TASK DIRECTIONS | Although the entries contain pictures, your copy should hold only their exact text.

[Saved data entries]
● ● ● ● ● ● ●

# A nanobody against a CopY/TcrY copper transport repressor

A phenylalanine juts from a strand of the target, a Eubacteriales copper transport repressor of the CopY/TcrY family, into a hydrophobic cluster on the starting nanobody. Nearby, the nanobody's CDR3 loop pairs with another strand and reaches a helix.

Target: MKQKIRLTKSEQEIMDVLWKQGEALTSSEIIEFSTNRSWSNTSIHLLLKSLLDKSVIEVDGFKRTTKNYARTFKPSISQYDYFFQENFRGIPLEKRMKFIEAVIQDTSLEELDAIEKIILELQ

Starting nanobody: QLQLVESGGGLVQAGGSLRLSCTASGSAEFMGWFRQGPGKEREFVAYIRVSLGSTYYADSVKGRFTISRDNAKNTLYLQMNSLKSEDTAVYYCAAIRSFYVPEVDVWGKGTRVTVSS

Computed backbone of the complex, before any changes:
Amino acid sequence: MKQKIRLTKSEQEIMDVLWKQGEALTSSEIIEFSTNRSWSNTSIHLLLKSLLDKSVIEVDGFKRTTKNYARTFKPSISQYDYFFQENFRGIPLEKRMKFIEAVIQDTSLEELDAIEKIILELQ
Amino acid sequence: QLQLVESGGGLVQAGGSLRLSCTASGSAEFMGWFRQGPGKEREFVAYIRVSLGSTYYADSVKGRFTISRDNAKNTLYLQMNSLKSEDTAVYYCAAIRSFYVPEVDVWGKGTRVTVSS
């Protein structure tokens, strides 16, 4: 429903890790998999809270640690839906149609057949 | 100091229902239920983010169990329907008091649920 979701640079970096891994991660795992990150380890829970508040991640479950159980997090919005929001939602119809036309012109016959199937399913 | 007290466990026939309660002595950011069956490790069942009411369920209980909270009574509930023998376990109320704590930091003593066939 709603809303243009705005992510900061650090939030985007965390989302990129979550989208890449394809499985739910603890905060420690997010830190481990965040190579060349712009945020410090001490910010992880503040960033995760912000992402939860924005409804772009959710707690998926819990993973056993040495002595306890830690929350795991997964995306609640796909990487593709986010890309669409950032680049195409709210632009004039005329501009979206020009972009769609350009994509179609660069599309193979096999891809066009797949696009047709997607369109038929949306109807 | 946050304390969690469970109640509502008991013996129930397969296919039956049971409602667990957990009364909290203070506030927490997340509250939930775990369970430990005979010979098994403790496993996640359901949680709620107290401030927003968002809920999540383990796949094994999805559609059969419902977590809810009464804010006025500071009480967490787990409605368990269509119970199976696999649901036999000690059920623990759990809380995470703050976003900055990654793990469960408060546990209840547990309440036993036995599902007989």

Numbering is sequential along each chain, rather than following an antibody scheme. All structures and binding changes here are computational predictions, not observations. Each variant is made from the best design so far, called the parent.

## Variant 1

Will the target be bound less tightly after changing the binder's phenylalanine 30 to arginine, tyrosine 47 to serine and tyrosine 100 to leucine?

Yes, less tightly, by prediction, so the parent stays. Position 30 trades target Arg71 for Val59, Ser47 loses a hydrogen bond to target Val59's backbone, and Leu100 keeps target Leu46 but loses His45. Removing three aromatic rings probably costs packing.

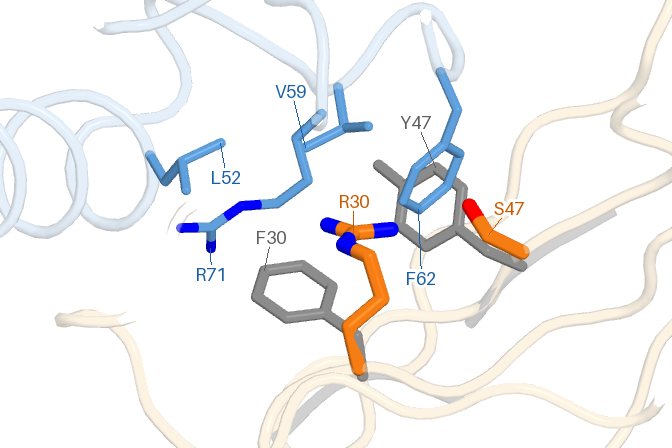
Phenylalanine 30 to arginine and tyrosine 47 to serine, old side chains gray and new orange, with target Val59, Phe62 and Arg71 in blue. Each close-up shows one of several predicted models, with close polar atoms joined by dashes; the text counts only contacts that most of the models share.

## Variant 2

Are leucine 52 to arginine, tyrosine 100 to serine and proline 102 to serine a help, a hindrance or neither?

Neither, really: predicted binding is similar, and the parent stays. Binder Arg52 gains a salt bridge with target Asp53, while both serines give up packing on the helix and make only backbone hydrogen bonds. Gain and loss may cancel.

● ● ● ● ● ● ●

TASK SOLUTION |
# A nanobody against a CopY/TcrY copper transport repressor

A phenylalanine juts from a strand of the target, a Eubacteriales copper transport repressor of the CopY/TcrY family, into a hydrophobic cluster on the starting nanobody. Nearby, the nanobody's CDR3 loop pairs with another strand and reaches a helix.

Target: MKQKIRLTKSEQEIMDVLWKQGEALTSSEIIEFSTNRSWSNTSIHLLLKSLLDKSVIEVDGFKRTTKNYARTFKPSISQYDYFFQENFRGIPLEKRMKFIEAVIQDTSLEELDAIEKIILELQ

Starting nanobody: QLQLVESGGGLVQAGGSLRLSCTASGSAEFMGWFRQGPGKEREFVAYIRVSLGSTYYADSVKGRFTISRDNAKNTLYLQMNSLKSEDTAVYYCAAIRSFYVPEVDVWGKGTRVTVSS

Computed backbone of the complex, before any changes:
Amino acid sequence: MKQKIRLTKSEQEIMDVLWKQGEALTSSEIIEFSTNRSWSNTSIHLLLKSLLDKSVIEVDGFKRTTKNYARTFKPSISQYDYFFQENFRGIPLEKRMKFIEAVIQDTSLEELDAIEKIILELQ
Amino acid sequence: QLQLVESGGGLVQAGGSLRLSCTASGSAEFMGWFRQGPGKEREFVAYIRVSLGSTYYADSVKGRFTISRDNAKNTLYLQMNSLKSEDTAVYYCAAIRSFYVPEVDVWGKGTRVTVSS
């Protein structure tokens, strides 16, 4: 429903890790998999809270640690839906149609057949 | 100091229902239920983010169990329907008091649920 979701640079970096891994991660795992990150380890829970508040991640479950159980997090919005929001939602119809036309012109016959199937399913 | 007290466990026939309660002595950011069956490790069942009411369920209980909270009574509930023998376990109320704590930091003593066939 709603809303243009705005992510900061650090939030985007965390989302990129979550989208890449394809499985739910603890905060420690997010830190481990965040190579060349712009945020410090001490910010992880503040960033995760912000992402939860924005409804772009959710707690998926819990993973056993040495002595306890830690929350795991997964995306609640796909990487593709986010890309669409950032680049195409709210632009004039005329501009979206020009972009769609350009994509179609660069599309193979096999891809066009797949696009047709997607369109038929949306109807 | 946050304390969690469970109640509502008991013996129930397969296919039956049971409602667990957990009364909290203070506030927490997340509250939930775990369970430990005979010979098994403790496993996640359901949680709620107290401030927003968002809920999540383990796949094994999805559609059969419902977590809810009464804010006025500071009480967490787990409605368990269509119970199976696999649901036999000690059920623990759990809380995470703050976003900055990654793990469960408060546990209840547990309440036993036995599902007989």

Numbering is sequential along each chain, rather than following an antibody scheme. All structures and binding changes here are computational predictions, not observations. Each variant is made from the best design so far, called the parent.

## Variant 1

Will the target be bound less tightly after changing the binder's phenylalanine 30 to arginine, tyrosine 47 to serine and tyrosine 100 to leucine?

Yes, less tightly, by prediction, so the parent stays. Position 30 trades target Arg71 for Val59, Ser47 loses a hydrogen bond to target Val59's backbone, and Leu100 keeps target Leu46 but loses His45. Removing three aromatic rings probably costs packing.

Phenylalanine 30 to arginine and tyrosine 47 to serine, old side chains gray and new orange, with target Val59, Phe62 and Arg71 in blue. Each close-up shows one of several predicted models, with close polar atoms joined by dashes; the text counts only contacts that most of the models share.

## Variant 2

Are leucine 52 to arginine, tyrosine 100 to serine and proline 102 to serine a help, a hindrance or neither?

Neither, really: predicted binding is similar, and the parent stays. Binder Arg52 gains a salt bridge with target Asp53, while both serines give up packing on the helix and make only backbone hydrogen bonds. Gain and loss may cancel.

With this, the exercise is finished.